Theme: The enemy is anybody who's going to get you killed, no matter which side he's on. For Heller, remaining alive is a fundamental right: Yossarian is at war with both the Germans and the psychotics who run the Air Force. Catch 22 - the argument that defies reason - underlines the irrationality of war.

Style: Sentences lurch into lunacy as language becomes misleading. A hospitalised colonel has "a urologist for his urine, a psychologist for his psyche and a pathologist for his pathos".

Chief Strengths: A grim subject is treated with compassionate hilarity. Apart from Yossarian, nobody escapes the author's scathing wit.

Chief weakness: Heller's satire works because he chooses to ignore what Hitler was about; this selectivity brings intensity but also limitation.

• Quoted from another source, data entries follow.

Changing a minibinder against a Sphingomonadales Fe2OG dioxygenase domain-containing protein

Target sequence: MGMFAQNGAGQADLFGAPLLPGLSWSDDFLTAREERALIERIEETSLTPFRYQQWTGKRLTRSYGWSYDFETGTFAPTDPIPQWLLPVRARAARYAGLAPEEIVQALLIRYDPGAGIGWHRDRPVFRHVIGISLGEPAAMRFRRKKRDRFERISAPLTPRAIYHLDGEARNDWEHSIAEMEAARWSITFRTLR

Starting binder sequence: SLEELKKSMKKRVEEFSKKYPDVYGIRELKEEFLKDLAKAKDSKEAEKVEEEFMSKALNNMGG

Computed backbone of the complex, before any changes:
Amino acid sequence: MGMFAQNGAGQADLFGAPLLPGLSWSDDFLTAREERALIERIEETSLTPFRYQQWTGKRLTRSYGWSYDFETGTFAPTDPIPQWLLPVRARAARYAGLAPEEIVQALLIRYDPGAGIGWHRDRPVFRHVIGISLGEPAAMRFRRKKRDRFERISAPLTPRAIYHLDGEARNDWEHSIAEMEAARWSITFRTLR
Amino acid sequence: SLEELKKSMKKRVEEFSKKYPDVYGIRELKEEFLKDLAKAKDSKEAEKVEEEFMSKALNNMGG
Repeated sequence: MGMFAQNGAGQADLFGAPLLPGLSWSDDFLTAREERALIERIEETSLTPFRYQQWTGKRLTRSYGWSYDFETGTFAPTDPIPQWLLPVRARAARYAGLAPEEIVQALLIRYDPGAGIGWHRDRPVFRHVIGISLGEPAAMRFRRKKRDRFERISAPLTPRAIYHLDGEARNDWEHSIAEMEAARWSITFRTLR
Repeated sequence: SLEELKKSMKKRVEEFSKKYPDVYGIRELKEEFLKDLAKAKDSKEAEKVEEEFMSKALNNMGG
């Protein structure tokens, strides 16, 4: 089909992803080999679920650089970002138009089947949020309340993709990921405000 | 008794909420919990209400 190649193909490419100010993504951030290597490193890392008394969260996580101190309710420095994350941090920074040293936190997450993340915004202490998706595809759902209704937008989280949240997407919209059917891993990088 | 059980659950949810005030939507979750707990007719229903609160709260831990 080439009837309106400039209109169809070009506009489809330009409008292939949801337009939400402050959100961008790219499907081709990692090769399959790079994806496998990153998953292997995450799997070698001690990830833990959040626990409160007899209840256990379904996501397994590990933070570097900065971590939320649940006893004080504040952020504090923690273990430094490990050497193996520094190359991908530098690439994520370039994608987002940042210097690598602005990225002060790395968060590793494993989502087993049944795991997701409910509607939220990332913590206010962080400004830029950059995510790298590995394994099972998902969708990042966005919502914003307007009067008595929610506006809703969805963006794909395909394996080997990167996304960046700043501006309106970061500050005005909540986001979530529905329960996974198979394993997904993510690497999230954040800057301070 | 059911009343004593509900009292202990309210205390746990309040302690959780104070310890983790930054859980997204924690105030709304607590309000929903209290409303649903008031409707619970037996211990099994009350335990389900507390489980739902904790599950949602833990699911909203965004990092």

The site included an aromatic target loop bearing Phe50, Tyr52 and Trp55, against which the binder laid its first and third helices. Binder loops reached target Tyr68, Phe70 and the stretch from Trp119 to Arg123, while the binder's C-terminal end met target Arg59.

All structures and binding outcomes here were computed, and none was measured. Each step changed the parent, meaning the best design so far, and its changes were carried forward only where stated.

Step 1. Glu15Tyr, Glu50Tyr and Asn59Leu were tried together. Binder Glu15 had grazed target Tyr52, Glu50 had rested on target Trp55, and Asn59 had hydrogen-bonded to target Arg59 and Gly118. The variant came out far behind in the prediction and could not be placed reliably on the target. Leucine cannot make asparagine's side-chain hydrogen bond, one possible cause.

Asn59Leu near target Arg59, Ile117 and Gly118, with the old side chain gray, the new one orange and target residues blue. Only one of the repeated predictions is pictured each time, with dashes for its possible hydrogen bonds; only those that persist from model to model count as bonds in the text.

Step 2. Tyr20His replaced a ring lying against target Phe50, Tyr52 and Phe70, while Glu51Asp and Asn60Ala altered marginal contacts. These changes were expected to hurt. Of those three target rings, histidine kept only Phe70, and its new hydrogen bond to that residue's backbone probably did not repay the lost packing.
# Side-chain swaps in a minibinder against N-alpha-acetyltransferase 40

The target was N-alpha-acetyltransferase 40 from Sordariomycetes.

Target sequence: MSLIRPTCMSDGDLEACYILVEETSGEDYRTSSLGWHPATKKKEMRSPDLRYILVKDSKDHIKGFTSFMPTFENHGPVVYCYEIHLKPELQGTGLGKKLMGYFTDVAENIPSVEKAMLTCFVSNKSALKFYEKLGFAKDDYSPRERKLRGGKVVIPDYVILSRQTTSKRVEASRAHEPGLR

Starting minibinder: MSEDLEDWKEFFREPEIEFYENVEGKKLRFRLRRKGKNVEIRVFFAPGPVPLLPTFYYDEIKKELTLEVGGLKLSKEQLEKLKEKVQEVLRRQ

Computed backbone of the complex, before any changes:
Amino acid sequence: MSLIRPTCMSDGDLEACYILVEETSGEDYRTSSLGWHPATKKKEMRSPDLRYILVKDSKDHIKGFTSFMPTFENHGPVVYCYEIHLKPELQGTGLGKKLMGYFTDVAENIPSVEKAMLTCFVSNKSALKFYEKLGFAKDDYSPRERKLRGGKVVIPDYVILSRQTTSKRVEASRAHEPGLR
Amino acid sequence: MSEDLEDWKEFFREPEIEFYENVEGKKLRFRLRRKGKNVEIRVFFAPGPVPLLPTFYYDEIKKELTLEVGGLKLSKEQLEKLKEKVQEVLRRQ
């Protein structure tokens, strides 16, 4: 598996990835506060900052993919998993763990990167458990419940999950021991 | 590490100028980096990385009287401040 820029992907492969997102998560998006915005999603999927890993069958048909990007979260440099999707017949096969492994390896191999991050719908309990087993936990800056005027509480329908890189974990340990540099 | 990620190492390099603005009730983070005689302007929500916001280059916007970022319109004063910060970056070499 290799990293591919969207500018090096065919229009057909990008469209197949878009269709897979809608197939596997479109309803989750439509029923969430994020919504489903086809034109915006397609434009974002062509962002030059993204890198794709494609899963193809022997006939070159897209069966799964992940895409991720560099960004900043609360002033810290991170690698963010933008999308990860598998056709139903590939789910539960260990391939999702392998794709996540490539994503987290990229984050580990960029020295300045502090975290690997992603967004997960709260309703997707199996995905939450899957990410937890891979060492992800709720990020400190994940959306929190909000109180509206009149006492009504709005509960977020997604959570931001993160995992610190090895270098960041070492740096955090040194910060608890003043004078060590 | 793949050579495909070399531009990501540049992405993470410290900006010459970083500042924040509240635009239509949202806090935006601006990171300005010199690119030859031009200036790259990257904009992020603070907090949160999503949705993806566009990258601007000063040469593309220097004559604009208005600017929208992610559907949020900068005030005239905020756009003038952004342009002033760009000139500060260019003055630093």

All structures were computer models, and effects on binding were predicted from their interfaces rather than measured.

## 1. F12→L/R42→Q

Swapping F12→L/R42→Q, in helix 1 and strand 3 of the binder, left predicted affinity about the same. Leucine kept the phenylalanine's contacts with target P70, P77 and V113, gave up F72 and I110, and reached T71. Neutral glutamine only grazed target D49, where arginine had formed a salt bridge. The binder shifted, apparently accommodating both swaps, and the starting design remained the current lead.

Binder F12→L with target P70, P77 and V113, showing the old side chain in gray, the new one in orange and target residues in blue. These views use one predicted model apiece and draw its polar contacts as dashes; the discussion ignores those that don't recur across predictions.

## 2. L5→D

What they thought of it then: Sounding like one of Heller's officers the New York Times thought the book both a "dazzling performance" and "gasping for want of craft and sensibility". Eventually Catch 22 became that rare phenomenon: the arty novel that is a smash hit.

What we think of it now: Catch 22 remains a bible for disaffected youth, confused and depressed by "authority".

Responsible for: The Oxford Dictionary now defines catch-22 as "a dilemma or circumstance from which there is no escape because of mutually conflicting or dependent conditions".